== What is needed ==
Exact reproduction required: the lines below from the line with "Tyr59Phe, with no" to the line with "## Positions 52 and 102", both ends included, and no others.

··· Supplied entries

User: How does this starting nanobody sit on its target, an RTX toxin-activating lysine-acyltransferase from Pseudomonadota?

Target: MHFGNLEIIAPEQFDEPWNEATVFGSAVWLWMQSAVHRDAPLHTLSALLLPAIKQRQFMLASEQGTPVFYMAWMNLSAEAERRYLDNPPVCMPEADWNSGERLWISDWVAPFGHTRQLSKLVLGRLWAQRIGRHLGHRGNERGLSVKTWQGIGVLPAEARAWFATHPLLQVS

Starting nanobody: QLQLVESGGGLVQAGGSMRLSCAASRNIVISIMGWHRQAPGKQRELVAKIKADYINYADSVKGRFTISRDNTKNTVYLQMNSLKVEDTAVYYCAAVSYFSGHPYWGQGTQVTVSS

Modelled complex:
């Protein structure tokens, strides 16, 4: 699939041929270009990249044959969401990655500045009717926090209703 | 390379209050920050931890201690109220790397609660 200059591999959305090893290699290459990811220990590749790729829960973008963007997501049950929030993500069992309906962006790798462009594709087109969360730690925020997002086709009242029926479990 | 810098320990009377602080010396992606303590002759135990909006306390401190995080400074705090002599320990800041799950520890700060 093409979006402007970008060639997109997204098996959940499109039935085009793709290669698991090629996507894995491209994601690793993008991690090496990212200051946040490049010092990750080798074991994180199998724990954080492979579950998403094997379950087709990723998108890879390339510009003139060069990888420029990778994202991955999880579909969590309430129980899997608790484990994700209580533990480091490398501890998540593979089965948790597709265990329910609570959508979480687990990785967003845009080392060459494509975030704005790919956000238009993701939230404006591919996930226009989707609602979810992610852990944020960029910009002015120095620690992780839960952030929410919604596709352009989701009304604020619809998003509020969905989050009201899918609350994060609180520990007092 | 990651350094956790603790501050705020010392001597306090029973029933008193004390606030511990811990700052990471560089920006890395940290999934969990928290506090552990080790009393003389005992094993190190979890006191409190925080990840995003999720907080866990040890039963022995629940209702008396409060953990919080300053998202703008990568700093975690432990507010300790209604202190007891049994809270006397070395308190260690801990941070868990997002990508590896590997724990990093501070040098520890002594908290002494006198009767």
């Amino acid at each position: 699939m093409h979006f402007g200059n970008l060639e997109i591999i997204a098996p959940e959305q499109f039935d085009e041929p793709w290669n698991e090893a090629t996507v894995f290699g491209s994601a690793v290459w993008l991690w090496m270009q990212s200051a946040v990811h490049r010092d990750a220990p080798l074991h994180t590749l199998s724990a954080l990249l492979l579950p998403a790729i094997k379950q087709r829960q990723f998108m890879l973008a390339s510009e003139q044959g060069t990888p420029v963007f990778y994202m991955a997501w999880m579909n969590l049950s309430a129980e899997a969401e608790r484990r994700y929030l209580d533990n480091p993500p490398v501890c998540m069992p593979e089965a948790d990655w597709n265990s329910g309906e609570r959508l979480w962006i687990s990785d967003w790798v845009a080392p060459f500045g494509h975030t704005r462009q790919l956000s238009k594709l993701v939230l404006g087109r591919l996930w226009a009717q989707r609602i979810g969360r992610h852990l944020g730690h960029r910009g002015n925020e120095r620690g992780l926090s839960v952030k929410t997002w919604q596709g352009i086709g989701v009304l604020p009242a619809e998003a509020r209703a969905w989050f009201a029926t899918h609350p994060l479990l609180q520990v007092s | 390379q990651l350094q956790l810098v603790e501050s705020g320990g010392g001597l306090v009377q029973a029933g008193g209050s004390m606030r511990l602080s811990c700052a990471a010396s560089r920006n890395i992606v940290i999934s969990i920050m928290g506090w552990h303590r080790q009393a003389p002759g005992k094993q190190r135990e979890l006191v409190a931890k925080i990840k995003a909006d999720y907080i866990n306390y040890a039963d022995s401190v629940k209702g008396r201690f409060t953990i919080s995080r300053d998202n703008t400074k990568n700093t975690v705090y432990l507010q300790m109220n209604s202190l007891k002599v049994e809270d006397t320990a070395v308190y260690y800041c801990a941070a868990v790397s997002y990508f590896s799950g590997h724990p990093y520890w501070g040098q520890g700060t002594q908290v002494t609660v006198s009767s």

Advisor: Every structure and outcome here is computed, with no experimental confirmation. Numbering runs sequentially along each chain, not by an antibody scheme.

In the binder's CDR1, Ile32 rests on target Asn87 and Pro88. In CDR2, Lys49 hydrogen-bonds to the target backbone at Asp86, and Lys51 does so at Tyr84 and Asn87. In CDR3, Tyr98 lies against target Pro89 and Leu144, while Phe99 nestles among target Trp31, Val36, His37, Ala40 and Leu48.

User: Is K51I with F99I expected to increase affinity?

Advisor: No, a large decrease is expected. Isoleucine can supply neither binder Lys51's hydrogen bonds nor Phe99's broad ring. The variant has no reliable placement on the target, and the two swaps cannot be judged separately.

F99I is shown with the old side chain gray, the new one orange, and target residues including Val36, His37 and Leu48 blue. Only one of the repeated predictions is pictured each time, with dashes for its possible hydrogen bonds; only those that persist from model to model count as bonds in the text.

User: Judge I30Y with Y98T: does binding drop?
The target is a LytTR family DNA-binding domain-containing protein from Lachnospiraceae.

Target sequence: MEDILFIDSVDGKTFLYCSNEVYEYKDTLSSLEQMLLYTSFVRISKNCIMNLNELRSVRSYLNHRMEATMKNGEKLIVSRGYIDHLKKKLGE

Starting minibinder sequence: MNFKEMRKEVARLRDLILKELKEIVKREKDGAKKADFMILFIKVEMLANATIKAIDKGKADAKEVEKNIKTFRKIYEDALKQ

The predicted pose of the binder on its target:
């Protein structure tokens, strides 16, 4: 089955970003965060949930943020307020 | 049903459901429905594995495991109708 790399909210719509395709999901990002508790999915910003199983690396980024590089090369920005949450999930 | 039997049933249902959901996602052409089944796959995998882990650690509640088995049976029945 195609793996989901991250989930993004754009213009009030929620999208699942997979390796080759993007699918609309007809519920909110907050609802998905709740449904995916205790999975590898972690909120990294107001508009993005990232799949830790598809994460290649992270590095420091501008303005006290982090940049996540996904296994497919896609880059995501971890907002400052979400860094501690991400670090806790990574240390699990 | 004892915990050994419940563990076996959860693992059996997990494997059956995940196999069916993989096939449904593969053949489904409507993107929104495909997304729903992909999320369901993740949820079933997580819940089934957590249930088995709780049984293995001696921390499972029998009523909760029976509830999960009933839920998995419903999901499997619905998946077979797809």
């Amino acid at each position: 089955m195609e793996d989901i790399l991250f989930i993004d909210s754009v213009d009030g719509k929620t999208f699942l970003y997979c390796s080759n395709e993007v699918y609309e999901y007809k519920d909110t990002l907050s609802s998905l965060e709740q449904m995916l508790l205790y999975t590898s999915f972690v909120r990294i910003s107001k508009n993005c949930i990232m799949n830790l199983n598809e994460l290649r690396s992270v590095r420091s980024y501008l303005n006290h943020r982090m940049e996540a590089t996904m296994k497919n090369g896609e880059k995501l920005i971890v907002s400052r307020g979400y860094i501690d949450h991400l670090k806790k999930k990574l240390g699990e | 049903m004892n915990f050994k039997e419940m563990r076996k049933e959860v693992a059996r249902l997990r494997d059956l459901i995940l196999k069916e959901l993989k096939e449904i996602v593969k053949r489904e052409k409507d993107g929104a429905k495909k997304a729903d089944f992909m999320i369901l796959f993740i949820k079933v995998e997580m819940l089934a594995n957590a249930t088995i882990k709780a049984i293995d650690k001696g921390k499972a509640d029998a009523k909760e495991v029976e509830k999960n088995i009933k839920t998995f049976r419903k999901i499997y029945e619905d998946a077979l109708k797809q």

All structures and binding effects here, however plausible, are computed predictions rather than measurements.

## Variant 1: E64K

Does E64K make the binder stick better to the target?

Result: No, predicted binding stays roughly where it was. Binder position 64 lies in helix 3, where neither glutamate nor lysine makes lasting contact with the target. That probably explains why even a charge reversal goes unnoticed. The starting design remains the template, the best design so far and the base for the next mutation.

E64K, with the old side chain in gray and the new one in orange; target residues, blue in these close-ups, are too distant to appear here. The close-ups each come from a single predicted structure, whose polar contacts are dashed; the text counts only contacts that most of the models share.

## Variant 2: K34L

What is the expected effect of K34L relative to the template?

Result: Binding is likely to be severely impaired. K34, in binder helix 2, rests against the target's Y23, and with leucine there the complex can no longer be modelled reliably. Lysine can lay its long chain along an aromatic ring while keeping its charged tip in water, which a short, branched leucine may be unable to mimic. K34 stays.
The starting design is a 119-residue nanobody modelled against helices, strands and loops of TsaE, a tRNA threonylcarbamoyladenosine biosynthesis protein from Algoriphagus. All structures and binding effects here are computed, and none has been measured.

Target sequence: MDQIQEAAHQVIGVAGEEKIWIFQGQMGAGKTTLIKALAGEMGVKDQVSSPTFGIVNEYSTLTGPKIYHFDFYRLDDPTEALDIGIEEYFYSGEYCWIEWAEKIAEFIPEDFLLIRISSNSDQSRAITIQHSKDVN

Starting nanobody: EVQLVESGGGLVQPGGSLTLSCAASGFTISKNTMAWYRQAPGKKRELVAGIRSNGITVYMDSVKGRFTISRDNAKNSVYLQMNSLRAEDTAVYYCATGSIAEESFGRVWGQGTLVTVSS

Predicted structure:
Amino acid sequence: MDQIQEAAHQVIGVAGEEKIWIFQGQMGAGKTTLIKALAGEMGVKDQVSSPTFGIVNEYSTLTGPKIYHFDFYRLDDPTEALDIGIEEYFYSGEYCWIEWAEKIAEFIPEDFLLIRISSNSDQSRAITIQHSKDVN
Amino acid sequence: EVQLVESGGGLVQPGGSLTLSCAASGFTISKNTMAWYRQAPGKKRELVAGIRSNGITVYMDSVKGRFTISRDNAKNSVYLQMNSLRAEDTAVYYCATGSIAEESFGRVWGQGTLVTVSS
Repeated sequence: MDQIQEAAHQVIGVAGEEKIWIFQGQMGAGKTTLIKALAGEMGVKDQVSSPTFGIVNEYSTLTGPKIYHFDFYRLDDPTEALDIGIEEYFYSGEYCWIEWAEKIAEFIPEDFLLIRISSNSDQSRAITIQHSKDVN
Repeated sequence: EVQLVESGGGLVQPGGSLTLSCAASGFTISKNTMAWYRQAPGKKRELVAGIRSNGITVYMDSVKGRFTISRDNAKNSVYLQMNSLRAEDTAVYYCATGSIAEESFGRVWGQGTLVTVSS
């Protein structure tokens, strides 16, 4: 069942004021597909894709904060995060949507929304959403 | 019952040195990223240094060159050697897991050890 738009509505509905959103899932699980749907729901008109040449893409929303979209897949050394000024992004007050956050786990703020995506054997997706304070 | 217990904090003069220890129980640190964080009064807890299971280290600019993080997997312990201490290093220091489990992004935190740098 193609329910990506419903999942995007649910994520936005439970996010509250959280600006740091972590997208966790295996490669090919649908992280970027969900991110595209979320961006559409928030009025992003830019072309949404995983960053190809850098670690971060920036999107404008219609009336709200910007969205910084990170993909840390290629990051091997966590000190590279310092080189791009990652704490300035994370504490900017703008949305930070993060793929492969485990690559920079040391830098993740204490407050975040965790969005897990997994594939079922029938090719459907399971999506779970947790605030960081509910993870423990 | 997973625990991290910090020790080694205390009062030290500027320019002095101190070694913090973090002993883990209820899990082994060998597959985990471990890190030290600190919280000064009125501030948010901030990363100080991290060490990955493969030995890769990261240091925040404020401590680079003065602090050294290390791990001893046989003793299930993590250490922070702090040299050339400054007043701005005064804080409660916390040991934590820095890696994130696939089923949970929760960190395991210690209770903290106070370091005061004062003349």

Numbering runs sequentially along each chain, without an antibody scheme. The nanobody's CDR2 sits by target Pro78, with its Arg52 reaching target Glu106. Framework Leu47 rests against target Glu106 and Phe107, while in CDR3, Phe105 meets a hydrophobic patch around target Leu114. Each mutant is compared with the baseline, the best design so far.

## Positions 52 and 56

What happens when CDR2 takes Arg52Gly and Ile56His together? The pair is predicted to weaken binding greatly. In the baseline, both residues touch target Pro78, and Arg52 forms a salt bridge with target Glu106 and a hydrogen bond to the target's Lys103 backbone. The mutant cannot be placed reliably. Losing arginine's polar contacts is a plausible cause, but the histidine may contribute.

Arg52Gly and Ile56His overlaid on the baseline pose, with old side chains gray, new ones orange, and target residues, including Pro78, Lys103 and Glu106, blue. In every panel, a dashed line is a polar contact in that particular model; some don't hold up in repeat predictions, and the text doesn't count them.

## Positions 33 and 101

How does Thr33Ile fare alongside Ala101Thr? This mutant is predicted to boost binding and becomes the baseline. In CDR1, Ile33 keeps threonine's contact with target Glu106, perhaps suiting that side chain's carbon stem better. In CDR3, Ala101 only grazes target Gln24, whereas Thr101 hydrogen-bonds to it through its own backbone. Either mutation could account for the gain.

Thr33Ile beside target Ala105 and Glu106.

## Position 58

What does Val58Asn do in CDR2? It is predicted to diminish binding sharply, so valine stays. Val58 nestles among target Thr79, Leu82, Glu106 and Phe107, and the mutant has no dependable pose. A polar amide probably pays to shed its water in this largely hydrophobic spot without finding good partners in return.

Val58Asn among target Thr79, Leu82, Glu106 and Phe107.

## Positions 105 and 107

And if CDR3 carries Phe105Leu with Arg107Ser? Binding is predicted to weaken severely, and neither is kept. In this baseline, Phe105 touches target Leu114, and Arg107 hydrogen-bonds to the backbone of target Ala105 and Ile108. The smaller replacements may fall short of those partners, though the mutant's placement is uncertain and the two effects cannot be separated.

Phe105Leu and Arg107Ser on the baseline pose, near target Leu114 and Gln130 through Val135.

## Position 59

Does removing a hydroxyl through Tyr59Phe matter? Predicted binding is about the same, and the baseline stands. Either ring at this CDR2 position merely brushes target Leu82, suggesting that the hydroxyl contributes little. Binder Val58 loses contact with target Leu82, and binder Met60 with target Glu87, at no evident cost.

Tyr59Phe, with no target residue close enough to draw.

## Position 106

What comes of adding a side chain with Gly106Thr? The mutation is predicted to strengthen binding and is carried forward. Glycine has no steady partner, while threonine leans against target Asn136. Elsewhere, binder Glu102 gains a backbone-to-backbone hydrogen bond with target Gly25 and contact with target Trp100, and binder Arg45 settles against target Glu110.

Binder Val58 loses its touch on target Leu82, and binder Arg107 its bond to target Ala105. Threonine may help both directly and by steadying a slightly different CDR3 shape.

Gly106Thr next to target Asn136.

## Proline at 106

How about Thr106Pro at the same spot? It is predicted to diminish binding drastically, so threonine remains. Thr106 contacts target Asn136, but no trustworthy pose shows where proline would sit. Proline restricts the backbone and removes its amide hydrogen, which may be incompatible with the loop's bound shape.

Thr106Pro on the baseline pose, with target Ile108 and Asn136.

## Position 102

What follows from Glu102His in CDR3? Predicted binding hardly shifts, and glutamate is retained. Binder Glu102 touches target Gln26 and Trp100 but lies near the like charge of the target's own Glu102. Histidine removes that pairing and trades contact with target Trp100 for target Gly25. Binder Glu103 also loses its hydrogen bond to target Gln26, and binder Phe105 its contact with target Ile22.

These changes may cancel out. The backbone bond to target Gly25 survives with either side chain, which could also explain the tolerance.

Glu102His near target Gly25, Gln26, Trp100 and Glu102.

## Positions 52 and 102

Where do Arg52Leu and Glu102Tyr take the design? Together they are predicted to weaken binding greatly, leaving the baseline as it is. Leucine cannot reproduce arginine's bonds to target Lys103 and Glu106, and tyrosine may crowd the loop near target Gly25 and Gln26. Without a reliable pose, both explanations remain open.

······

== Result below ==
Tyr59Phe, with no target residue close enough to draw.

## Position 106

What comes of adding a side chain with Gly106Thr? The mutation is predicted to strengthen binding and is carried forward. Glycine has no steady partner, while threonine leans against target Asn136. Elsewhere, binder Glu102 gains a backbone-to-backbone hydrogen bond with target Gly25 and contact with target Trp100, and binder Arg45 settles against target Glu110.

Binder Val58 loses its touch on target Leu82, and binder Arg107 its bond to target Ala105. Threonine may help both directly and by steadying a slightly different CDR3 shape.

Gly106Thr next to target Asn136.

## Proline at 106

How about Thr106Pro at the same spot? It is predicted to diminish binding drastically, so threonine remains. Thr106 contacts target Asn136, but no trustworthy pose shows where proline would sit. Proline restricts the backbone and removes its amide hydrogen, which may be incompatible with the loop's bound shape.

Thr106Pro on the baseline pose, with target Ile108 and Asn136.

## Position 102

What follows from Glu102His in CDR3? Predicted binding hardly shifts, and glutamate is retained. Binder Glu102 touches target Gln26 and Trp100 but lies near the like charge of the target's own Glu102. Histidine removes that pairing and trades contact with target Trp100 for target Gly25. Binder Glu103 also loses its hydrogen bond to target Gln26, and binder Phe105 its contact with target Ile22.

These changes may cancel out. The backbone bond to target Gly25 survives with either side chain, which could also explain the tolerance.

Glu102His near target Gly25, Gln26, Trp100 and Glu102.

## Positions 52 and 102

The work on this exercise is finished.